То же самое пишет о Южной Америке Ив д'Эвре, один из первых белых, видевших туземцев: «Каждый разгневанный человек становился предметом страха для других, и его торопились успокоить. Действие имело даже специальное название: могере коаб — успокаивать того, кто рассержен. Подравшиеся между собой люди по окончании драки поджигали свои хижины; никто не имел права препятствовать этому, все селение должно было выгореть».
Один современный наблюдатель отметил такой же страх, внушаемый гневом, у пуэбло Северной Америки. Он приводит объяснение, подобное только что указанному и дающее представление о распространенности этого факта. «Околдованность — сплошь и рядом следствие обиды, ибо колдун, почувствовавший себя задетым, постарается отомстить. Так как, однако, никогда нельзя с полной достоверностью узнать, кто является колдуном, а кто нет, приходится всегда остерегаться чужого гнева. Поведение человека, который не считается с другими, его манера без колебаний говорить все, что угодно, указывают как будто на наличие в нем свойств колдуна. Я не могу удержаться и не проследить связь между столь поразительными явлениями страха у пуэбло и их представлениями, относящимися к колдовству». У патера Дюмаре то же впечатление. «Почему, — говорит он, — индейцы пуэбло столь миролюбивы? Почему в драках они даже не пытаются защищаться? Потому что с раннего детства старшие учили их, что никто не может знать сердца человеческого. Колдуны существуют везде».
В конце XVIII в. Эдэр наблюдал то же самое у индейцев нижней Миссисипи. «Каждый хорошо знает характер другого, поэтому они тщательно следят за тем, чтобы не вызвать гнева друг у друга, в уверенности, что гнев впоследствии будет иметь фатальные для них результаты. Они никогда не переругиваются, по крайней мере если не пьяны. Они всегда скрывают свое недружелюбие, как бы сильно оно ни было. Они неизменно разговаривают в вежливых и любезных выражениях, с самым учтивым и непринужденным видом, даже когда их сердце пожираемо завистью». Мы наблюдаем здесь лицемерие в обязательном порядке. Проявлять подлинное чувство было бы слишком опасно.

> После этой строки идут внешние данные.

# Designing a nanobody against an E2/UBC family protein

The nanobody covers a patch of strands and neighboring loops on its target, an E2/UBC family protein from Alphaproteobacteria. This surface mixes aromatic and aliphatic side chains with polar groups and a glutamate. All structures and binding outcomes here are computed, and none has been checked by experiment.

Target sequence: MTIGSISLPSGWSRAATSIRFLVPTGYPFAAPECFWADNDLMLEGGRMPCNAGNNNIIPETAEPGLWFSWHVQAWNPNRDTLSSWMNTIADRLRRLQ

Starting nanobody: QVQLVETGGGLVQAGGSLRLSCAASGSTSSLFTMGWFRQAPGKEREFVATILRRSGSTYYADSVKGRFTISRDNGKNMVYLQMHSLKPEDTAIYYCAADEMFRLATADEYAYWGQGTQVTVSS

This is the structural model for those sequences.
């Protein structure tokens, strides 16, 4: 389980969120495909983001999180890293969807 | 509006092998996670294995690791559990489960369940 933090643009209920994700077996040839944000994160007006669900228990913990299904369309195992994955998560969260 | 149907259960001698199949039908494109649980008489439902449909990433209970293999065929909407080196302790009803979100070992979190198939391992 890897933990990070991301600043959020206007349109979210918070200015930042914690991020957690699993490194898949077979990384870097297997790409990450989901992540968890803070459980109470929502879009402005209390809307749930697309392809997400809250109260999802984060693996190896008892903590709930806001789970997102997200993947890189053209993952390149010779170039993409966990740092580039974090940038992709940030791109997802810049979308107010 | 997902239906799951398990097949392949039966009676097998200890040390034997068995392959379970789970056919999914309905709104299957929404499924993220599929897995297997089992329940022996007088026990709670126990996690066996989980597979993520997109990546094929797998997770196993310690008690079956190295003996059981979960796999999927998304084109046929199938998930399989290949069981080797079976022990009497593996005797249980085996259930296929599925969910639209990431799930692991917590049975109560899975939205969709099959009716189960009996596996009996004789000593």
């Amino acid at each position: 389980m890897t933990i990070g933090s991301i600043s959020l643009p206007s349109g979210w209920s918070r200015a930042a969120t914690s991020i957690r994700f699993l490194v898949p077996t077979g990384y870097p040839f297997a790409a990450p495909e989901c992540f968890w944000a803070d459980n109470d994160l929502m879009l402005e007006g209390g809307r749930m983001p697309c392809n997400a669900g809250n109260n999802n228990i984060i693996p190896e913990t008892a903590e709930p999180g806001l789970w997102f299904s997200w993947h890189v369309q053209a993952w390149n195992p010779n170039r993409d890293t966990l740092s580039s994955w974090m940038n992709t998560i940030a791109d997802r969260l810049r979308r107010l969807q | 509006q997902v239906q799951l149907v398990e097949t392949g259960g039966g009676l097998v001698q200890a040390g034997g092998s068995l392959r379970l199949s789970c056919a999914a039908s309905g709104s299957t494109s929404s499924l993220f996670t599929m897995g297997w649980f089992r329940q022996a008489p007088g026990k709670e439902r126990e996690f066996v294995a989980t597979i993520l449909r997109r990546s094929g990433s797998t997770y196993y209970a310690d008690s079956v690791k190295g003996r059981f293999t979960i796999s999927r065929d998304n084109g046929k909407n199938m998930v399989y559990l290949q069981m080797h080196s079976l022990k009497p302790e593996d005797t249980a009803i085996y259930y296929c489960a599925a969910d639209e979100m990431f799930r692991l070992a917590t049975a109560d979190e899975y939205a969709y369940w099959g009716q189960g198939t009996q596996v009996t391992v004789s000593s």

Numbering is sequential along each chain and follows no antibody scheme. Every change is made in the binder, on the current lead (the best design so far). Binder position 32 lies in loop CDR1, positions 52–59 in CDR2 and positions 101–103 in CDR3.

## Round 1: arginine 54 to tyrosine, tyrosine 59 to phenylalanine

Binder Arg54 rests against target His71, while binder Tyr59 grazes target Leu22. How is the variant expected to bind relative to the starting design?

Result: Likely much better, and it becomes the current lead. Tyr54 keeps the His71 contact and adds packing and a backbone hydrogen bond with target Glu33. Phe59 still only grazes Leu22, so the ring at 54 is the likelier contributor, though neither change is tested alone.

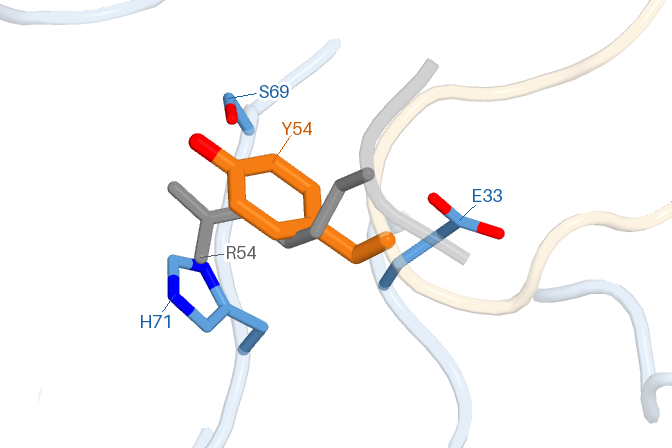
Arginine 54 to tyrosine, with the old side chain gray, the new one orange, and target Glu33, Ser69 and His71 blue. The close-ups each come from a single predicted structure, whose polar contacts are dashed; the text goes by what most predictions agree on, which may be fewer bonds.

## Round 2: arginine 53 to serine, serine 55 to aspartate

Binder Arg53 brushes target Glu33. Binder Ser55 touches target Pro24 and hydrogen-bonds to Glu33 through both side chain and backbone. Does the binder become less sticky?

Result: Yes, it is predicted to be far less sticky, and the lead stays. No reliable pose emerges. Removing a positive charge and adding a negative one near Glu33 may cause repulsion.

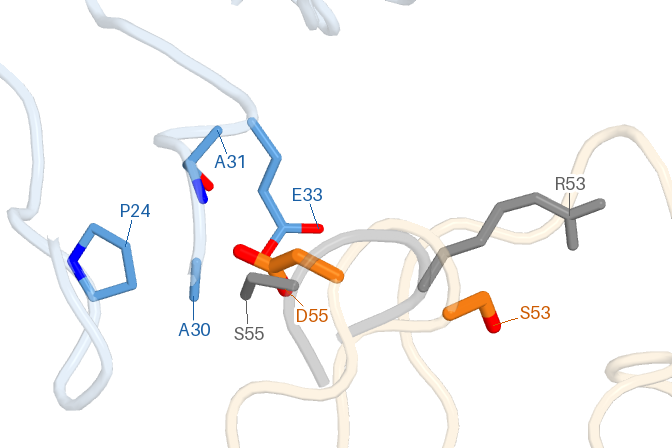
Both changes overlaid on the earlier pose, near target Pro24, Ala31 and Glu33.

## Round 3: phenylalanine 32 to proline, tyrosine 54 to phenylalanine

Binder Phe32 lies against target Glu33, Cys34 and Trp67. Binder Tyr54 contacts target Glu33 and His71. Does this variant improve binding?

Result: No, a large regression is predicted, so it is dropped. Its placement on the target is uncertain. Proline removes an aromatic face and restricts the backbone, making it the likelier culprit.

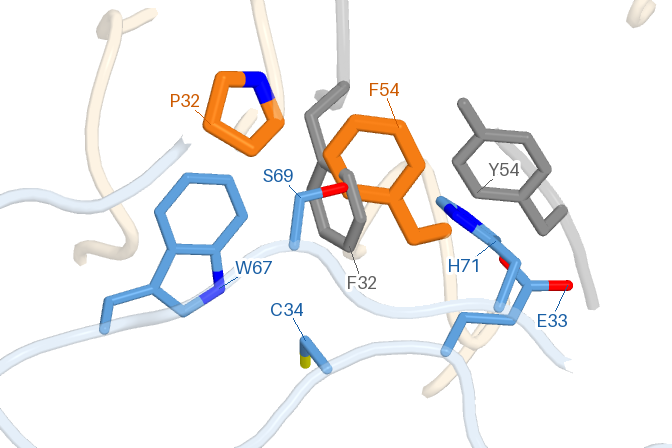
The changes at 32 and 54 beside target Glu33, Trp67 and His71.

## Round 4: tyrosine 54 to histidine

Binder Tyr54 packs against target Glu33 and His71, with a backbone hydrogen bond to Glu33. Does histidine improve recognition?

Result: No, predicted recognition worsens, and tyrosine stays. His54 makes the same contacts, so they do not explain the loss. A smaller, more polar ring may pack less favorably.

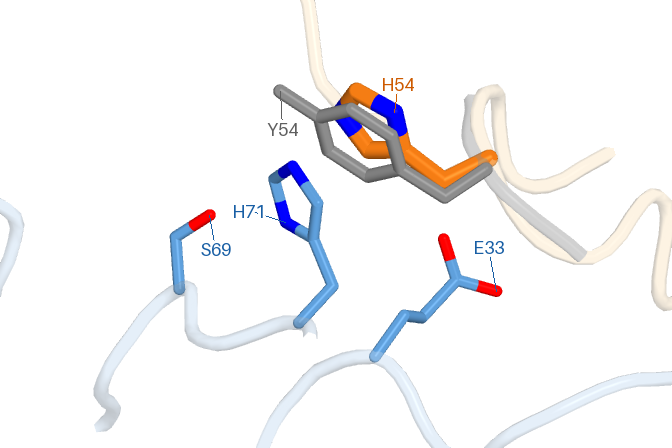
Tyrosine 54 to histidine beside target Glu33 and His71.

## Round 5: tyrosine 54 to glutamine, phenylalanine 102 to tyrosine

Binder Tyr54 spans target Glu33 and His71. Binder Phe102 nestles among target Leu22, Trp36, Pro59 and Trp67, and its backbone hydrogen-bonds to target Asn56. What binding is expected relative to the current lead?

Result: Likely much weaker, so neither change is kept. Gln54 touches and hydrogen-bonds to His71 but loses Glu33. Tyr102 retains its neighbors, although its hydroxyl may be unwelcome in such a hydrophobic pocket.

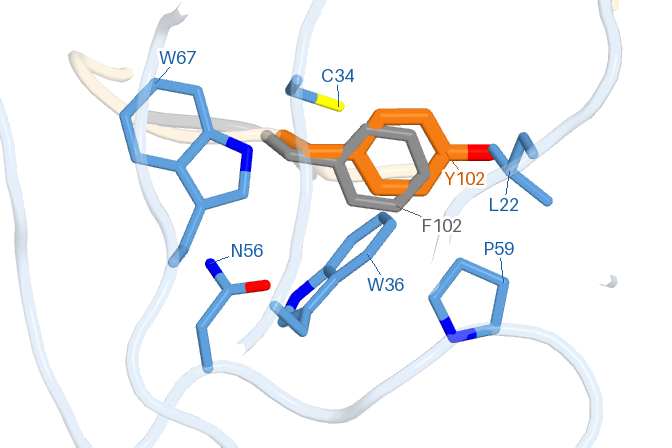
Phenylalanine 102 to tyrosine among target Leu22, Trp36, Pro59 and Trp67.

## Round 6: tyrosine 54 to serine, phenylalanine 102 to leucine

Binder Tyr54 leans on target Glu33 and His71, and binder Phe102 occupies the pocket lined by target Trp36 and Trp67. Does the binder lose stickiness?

2. Дурное влияние отказа, противоречия и неисполненного желания
Но раз очень важно не делать и не говорить ничего такого, что способно вызвать гнев, то приходится воздерживаться и от того, что может просто раздражать другого или привести его в дурное настроение: ибо как узнать наперед силу его раздражения, как узнать, на что способен человек, с которым имеешь дело? Отсюда и весьма распространенные, продиктованные осторожностью обычаи. Так, у даяков «считается пантанг (запрещенным) отказ от предложенного питья или еды. Лицо, чью пищу или питье вы отказываетесь принять, тем самым ставится в опасное положение; это называется кемпенан у малайцев, семпенан у даяков. Достаточно просто попробовать то, что вам поднесли, даже только прикоснуться к поданному рукой, чтобы устранить опасность. Внимательный наблюдатель заметит, например, у малайцев так же, как и у даяков, как часто гость, которому подносят коробку с бетелем, прикасается к ней рукой, произнося благодарность». В Центральном Целебесе называют солора дурное влияние, которое может проявиться, когда человек, приглашенный к трапезе, отказывается или когда кто-нибудь отрицает то, что ему говорит другой. «Если вам дают что-нибудь, даже не годное к употреблению, вы должны не преминуть прикоснуться, бои казолора, чтобы (для дающего) не получилось никакого ущерба».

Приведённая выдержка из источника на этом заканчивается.